> _Problem to work on_
Starting with the line that contains "Every structure and", give again exactly and only each line through the end of the records; include the last line and exclude pictures.

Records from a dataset

┌────────

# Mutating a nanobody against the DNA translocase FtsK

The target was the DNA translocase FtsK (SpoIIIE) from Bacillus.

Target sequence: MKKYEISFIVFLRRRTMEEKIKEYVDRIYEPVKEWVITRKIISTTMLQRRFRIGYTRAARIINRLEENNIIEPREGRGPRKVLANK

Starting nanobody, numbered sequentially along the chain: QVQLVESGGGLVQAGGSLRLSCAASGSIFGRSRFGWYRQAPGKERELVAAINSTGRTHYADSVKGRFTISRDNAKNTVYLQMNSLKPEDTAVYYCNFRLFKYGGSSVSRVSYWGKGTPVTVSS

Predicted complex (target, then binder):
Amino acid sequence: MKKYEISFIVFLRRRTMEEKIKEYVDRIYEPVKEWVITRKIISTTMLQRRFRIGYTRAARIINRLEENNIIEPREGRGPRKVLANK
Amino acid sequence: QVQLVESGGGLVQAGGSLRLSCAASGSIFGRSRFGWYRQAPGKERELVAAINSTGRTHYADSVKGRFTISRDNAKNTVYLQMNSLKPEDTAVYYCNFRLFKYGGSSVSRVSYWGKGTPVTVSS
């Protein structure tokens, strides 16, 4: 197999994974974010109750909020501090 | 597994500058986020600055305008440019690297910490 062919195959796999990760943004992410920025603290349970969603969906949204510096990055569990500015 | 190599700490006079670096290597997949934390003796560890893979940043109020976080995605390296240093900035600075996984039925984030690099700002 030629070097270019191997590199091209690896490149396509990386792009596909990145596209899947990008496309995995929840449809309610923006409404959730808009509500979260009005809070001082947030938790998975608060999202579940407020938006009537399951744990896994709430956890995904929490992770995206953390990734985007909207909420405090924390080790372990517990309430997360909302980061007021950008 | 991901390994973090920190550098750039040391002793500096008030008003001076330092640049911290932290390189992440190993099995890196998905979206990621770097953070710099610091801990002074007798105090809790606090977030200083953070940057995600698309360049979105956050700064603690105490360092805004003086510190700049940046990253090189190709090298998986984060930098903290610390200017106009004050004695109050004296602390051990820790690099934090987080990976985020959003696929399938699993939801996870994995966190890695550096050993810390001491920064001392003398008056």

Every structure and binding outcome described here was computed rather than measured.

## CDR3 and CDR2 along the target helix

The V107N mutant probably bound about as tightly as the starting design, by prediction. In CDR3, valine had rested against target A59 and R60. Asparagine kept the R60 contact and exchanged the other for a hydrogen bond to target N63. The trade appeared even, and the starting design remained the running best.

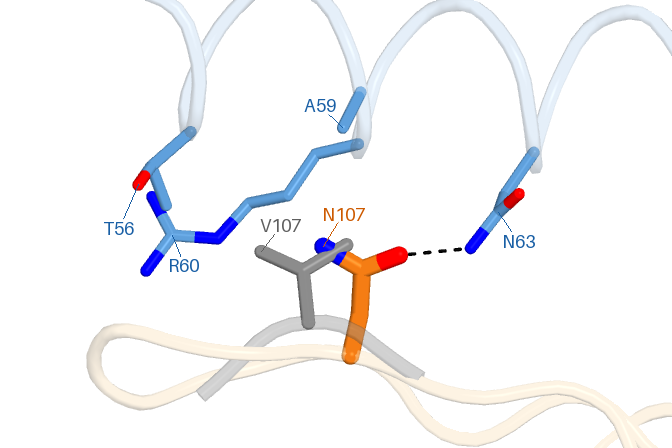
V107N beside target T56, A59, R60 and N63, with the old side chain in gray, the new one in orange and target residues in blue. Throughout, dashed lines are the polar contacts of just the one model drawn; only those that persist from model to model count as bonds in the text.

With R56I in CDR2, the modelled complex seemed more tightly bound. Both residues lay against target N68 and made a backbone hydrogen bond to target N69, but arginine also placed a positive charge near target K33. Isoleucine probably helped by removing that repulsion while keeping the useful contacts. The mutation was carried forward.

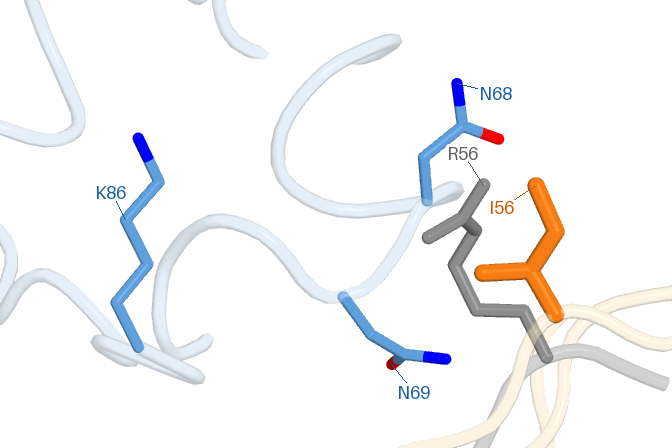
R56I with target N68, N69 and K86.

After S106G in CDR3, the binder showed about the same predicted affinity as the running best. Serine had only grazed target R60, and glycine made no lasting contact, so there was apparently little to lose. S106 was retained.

└────────

> _Exercise output_
Every structure and binding outcome described here was computed rather than measured.

## CDR3 and CDR2 along the target helix

The V107N mutant probably bound about as tightly as the starting design, by prediction. In CDR3, valine had rested against target A59 and R60. Asparagine kept the R60 contact and exchanged the other for a hydrogen bond to target N63. The trade appeared even, and the starting design remained the running best.

V107N beside target T56, A59, R60 and N63, with the old side chain in gray, the new one in orange and target residues in blue. Throughout, dashed lines are the polar contacts of just the one model drawn; only those that persist from model to model count as bonds in the text.

With R56I in CDR2, the modelled complex seemed more tightly bound. Both residues lay against target N68 and made a backbone hydrogen bond to target N69, but arginine also placed a positive charge near target K33. Isoleucine probably helped by removing that repulsion while keeping the useful contacts. The mutation was carried forward.

R56I with target N68, N69 and K86.

After S106G in CDR3, the binder showed about the same predicted affinity as the running best. Serine had only grazed target R60, and glycine made no lasting contact, so there was apparently little to lose. S106 was retained.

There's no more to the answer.